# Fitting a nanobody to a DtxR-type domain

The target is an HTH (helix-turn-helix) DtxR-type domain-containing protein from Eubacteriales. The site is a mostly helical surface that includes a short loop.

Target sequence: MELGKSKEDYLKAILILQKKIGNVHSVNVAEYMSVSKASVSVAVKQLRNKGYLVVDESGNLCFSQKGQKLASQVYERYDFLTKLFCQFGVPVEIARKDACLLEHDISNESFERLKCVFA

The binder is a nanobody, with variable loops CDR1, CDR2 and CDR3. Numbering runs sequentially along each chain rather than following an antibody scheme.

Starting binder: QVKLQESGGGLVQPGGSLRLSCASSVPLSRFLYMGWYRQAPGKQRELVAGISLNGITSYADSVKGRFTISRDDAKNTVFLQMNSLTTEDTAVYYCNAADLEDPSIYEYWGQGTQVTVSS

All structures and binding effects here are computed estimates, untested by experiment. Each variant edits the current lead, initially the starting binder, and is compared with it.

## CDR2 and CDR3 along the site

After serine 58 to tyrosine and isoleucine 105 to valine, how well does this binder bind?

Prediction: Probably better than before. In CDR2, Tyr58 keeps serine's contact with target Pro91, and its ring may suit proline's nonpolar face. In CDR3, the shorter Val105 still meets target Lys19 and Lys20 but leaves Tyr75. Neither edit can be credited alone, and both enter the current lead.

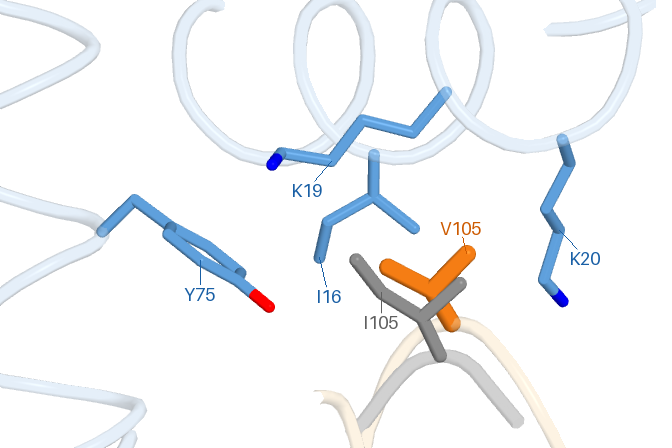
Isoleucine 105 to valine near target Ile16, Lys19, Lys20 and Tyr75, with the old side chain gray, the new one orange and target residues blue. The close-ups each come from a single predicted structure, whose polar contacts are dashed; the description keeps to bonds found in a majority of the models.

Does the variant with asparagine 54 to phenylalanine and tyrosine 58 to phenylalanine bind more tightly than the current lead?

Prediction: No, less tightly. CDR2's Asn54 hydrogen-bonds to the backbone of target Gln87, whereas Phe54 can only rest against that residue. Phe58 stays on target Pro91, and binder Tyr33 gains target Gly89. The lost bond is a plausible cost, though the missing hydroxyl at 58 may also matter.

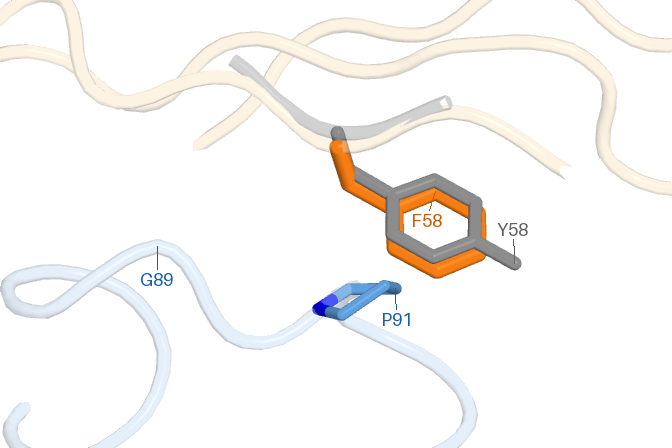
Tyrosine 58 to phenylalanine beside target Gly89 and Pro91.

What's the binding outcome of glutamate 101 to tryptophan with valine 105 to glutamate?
☆ ☆ ☆ ☆ ☆ ☆ ☆
Please restate, word for word, the lines from the one with "Does the variant" through the final line of the material, both included, and omit the pictures.

RESPONSE
Does the variant with asparagine 54 to phenylalanine and tyrosine 58 to phenylalanine bind more tightly than the current lead?

Prediction: No, less tightly. CDR2's Asn54 hydrogen-bonds to the backbone of target Gln87, whereas Phe54 can only rest against that residue. Phe58 stays on target Pro91, and binder Tyr33 gains target Gly89. The lost bond is a plausible cost, though the missing hydroxyl at 58 may also matter.

Tyrosine 58 to phenylalanine beside target Gly89 and Pro91.

What's the binding outcome of glutamate 101 to tryptophan with valine 105 to glutamate?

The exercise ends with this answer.